Ouistreham
Librement adapté du récit d’enquête de Florence Aubenas, Le Quai de Ouistreham, le film Ouistreham est réalisé par Emmanuel Carrère. Hormis Juliette Binoche, tête d’affiche sans fard, l’ensemble des actrices et acteurs est non professionnel, ils et elles sont très convaincants.
Au début de l’histoire, Marianne Winckler nous explique ce pourquoi elle plonge à Caen et cherche du travail en prétendant ne disposer que d’un bac et du CV désespérément vide d’une ex femme au foyer. Elle veut s’immerger dans la vie des précaires pour pouvoir en parler, depuis l’intérieur, et rendre son propos crédible.
Pôle emploi, scènes iniques de coaching pour développer son employabilité, remarques désobligeantes envers celle au parcours de vie essentiellement non professionnel. Viennent les premières missions en nettoyage, avec la pression du travail à faire bien, vite, tout en se tenant à carreau dès lors que les client.es rouspètent. Elle se fait rapidement virer d’un poste et en trouve un autre, réputé plus difficile.
Pendant le travail, elle prend des notes à la volée et travaille son texte le soir. Elle cherche le sens du récit, éprouve qu’il lui sera impossible raconter tout ce qu’elle voit. Le déclic survient, elle s’appuiera sur le portrait singulier de l’une de ses collègues, cette femme-là devenant le prisme par lequel le récit peut s’organiser.
Quand Florence Aubenas montre la crudité de la réalité, la violence des conditions de travail voire de l’exploitation de la pauvreté dans son livre, Emmanuel Carrère campe surtout une histoire d’amitié entre deux femmes collègues, Marianne Winckler — qui n’est plus journaliste mais écrivaine dans le film — et Christèle — interprétée par Hélène Lambert.
Soirées au bowling, fins de mois sans fin, vieilles voitures et le risque constant de la panne… On se serre les coudes, on partage les cigarettes, on se relaie pour garder les gosses. Si les conditions de travail sont éprouvantes, l’ambiance est bonne, on se marre bien finalement dans l’équipe des ferries qui relient Portsmouth à Ouistreham et qu’il faut briquer, vaille que vaille, pendant que les passagers d’un trajet descendent et que les suivants sont sur le point d’embarquer.
Au fil de chacune des 3 rotations quotidiennes, tout est chronométré, calibré : 4 minutes par cabine pour changer la literie et remettre de l’ordre, 3 minutes par salle d’eau.
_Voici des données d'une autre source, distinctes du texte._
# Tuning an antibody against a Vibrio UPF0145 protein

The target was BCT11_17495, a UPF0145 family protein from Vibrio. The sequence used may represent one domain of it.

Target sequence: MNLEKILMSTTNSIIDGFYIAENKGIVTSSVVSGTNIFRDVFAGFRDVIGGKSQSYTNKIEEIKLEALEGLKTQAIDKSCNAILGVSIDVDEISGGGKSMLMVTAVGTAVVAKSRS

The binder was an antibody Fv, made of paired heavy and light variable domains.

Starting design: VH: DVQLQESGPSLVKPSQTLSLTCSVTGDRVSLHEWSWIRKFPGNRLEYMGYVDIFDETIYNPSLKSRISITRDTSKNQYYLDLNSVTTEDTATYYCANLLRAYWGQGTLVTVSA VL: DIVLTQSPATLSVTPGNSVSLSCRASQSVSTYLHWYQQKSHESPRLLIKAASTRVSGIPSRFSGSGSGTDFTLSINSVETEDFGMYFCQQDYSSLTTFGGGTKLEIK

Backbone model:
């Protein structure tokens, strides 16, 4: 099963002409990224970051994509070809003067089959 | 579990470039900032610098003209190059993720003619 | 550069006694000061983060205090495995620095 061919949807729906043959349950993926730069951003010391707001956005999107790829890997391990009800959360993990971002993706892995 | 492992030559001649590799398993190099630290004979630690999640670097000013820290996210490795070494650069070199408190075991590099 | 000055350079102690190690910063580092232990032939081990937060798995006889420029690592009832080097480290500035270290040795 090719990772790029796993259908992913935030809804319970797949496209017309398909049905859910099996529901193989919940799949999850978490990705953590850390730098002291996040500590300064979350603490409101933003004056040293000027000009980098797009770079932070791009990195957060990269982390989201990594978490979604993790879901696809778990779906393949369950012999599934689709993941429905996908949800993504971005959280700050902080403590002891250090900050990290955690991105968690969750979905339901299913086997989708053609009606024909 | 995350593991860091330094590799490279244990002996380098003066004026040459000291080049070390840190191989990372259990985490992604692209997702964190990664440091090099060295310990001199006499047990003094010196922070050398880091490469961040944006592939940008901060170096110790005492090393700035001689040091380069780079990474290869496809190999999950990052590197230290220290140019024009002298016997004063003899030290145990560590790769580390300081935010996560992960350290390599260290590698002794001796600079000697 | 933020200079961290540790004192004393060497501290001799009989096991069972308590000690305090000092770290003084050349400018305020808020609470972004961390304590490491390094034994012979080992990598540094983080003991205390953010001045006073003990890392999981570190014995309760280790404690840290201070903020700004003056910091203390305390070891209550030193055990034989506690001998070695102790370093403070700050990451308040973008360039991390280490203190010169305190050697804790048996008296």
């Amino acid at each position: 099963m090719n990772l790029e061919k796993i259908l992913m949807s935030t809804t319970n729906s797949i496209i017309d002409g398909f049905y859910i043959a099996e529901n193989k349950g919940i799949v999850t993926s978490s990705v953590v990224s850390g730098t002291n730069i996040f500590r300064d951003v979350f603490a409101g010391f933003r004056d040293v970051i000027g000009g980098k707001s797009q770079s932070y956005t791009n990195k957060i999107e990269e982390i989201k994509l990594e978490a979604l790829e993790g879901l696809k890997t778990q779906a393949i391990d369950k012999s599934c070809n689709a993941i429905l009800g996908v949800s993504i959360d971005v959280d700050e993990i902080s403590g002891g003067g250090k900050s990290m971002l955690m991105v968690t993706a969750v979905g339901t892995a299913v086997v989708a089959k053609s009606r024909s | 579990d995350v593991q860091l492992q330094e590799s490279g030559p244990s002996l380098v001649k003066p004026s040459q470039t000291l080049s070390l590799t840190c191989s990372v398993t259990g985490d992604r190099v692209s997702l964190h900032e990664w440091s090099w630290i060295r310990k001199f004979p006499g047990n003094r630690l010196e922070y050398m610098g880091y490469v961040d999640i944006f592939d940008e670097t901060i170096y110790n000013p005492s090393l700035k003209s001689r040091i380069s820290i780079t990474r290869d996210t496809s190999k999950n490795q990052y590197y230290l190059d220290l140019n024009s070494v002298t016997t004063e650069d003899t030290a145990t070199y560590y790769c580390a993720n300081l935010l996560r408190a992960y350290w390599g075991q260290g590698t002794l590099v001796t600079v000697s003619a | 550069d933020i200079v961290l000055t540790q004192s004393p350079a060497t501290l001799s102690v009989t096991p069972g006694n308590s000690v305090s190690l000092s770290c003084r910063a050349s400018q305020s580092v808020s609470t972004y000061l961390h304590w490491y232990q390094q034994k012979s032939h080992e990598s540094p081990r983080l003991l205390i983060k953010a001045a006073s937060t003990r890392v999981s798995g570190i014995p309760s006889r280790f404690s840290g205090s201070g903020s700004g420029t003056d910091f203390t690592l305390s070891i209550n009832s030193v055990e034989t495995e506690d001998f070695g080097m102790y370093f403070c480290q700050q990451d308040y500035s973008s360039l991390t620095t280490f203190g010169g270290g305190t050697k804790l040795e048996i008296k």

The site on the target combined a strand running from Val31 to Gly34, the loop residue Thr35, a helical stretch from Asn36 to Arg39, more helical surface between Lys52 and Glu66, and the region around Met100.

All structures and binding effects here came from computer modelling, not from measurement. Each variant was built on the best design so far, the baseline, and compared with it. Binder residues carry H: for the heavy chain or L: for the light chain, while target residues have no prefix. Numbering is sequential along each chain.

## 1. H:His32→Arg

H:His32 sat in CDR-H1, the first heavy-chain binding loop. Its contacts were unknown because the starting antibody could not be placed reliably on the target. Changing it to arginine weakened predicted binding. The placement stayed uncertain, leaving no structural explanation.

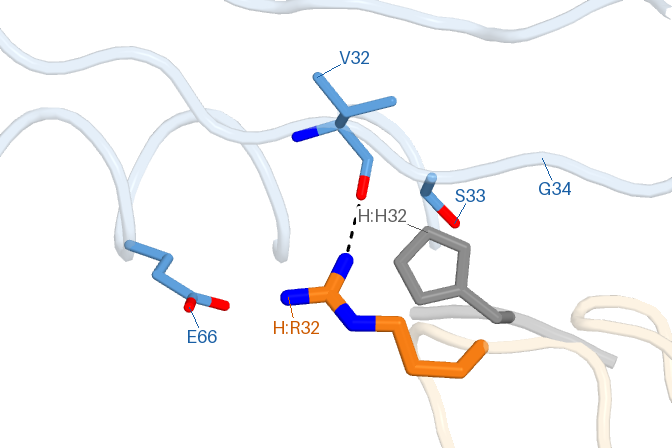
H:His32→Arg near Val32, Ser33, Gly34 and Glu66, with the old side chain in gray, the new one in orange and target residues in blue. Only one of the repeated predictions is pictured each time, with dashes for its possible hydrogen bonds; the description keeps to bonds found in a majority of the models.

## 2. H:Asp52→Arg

Les corps sont rudoyés, poussés à bout, mais à part une scène dans une cabine de douche au début du film où Marianne Winckler tente d’épuiser sa fatigue sous l’eau chaude, rien ne nous dira à quel point les cadences folles brisent lentement les vies de celles et ceux qui ont été enrôlés dans ces métiers et qui, précarité et endettement obligent, ne peuvent s’en extraire pour un autre projet professionnel.
L’aspect documenté — voire documentaire — passe à la trappe d’une histoire d’amitié et de trahison que l’on voit venir et qui peine à nous convaincre lorsque le voile se lève sur la vraie profession de Marianne Winckler.
Finalement, la claque du film surgit en une réplique, lorsque qu’une collègue de l’équipe des ferries fête son départ pour « une opportunité » à la Brioche dorée qu’elle ne peut pas laisser passer. Là, la réalité nous rattrape.
À l’enquête journalistique faite pour dénoncer la précarité comme l’appauvrissement de femmes et d’hommes relégués dans les métiers d’invisibles que sont ceux du nettoyage, le film semble tenter d’aborder un récit « social » sans pour autant y parvenir.